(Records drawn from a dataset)
━━━

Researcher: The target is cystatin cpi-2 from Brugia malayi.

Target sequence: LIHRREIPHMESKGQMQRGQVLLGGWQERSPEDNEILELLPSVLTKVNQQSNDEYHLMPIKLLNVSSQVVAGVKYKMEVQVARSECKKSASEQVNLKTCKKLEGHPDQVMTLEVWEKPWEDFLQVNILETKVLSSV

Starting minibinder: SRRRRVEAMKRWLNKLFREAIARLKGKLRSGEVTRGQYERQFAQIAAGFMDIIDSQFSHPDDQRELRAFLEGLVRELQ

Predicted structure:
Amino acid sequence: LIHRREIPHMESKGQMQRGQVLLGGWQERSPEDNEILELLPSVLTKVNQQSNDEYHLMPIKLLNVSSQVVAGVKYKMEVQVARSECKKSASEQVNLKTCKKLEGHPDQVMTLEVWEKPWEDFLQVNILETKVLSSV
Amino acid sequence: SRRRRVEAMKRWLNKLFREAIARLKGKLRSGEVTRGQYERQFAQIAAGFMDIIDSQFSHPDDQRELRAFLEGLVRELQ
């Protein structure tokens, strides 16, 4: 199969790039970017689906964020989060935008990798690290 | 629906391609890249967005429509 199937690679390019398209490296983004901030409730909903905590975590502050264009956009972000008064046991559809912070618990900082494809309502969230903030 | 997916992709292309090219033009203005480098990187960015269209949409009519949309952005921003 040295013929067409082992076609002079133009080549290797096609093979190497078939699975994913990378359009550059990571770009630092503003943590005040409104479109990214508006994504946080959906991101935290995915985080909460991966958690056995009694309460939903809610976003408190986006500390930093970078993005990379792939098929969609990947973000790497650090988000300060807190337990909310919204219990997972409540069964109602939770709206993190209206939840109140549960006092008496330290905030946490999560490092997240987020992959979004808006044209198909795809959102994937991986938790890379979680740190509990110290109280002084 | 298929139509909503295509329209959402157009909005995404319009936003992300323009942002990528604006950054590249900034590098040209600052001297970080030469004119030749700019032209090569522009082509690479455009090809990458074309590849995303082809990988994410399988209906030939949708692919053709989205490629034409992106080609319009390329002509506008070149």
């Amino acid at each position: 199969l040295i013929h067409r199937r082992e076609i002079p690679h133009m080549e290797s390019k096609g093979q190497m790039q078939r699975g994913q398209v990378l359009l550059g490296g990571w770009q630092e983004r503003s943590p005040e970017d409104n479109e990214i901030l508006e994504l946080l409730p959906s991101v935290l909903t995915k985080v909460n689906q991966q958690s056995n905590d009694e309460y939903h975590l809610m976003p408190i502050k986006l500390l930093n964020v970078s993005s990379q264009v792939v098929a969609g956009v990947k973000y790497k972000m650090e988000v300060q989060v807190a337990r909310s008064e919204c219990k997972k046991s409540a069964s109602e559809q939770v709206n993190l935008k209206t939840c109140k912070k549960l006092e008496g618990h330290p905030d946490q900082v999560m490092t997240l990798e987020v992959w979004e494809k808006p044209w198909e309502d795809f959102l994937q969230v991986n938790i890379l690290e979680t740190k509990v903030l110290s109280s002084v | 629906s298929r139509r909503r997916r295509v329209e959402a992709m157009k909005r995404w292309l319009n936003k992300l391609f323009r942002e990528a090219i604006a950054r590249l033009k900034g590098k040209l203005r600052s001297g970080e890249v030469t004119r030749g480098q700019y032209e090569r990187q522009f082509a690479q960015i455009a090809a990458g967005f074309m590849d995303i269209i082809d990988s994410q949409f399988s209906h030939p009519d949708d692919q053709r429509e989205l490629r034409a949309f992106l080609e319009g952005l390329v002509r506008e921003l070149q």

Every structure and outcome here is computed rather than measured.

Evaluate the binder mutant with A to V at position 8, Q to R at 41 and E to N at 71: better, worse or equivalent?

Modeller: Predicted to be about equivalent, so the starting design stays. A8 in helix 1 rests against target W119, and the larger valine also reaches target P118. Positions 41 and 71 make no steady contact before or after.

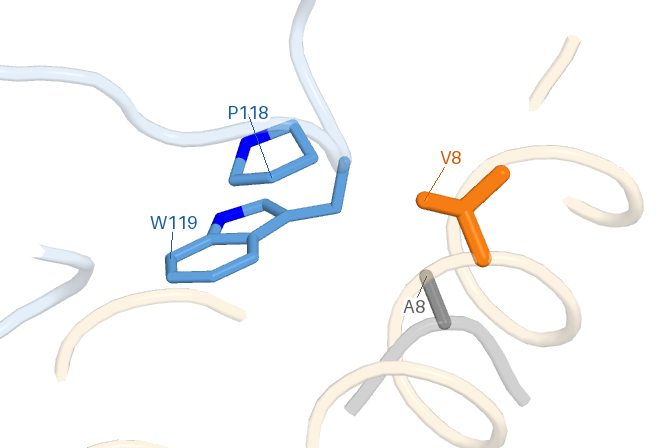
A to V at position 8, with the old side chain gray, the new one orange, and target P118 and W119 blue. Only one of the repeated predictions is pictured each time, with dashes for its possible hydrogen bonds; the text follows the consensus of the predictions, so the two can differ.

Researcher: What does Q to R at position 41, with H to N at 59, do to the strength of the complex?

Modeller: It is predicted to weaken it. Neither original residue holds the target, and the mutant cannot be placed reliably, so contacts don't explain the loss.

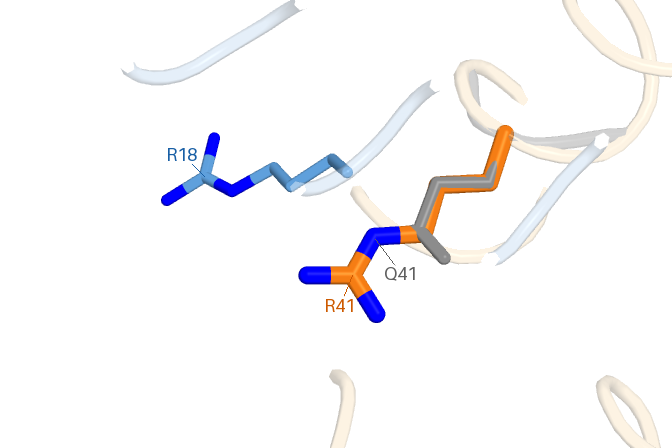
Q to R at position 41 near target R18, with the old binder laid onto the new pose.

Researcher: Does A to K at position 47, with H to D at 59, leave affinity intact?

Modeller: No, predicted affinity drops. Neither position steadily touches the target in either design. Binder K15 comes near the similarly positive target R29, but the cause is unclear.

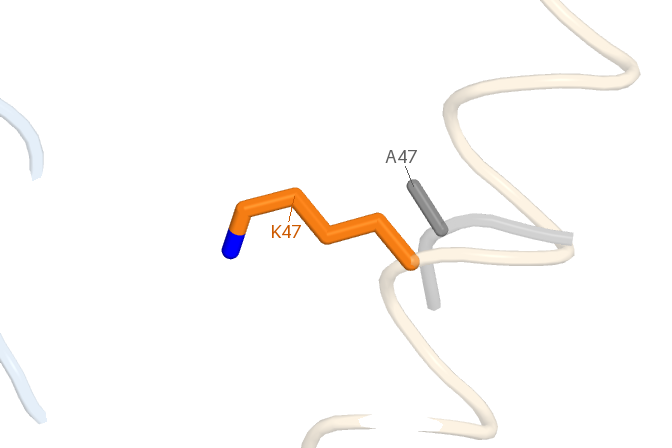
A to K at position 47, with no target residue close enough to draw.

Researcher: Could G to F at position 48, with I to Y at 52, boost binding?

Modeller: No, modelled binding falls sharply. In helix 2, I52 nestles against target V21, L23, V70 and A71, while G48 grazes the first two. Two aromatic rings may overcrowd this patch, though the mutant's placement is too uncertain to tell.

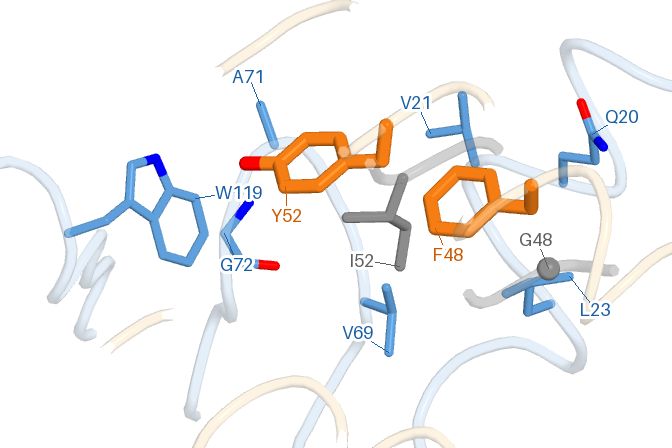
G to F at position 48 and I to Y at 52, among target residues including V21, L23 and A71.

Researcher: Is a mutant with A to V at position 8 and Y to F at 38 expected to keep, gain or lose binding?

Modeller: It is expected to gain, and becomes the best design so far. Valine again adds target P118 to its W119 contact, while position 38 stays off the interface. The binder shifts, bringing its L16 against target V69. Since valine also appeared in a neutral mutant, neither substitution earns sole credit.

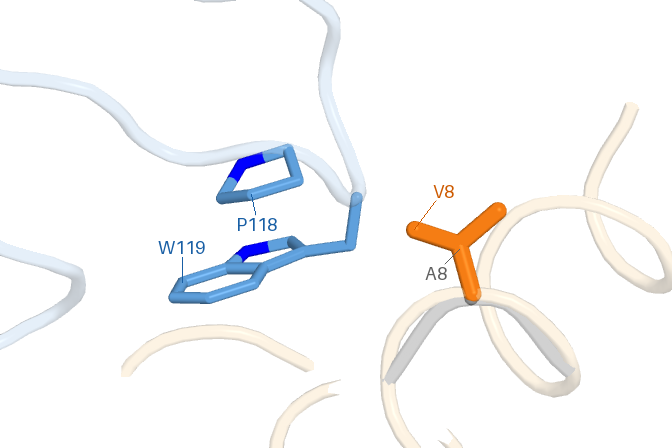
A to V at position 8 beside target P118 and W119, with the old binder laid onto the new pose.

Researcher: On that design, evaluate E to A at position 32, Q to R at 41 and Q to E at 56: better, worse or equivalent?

━━━

■ Work order
Scan the entries above for the string "near" and copy each line that contains it.

■ Written response
Q to R at position 41 near target R18, with the old binder laid onto the new pose.
Modeller: No, predicted affinity drops. Neither position steadily touches the target in either design. Binder K15 comes near the similarly positive target R29, but the cause is unclear.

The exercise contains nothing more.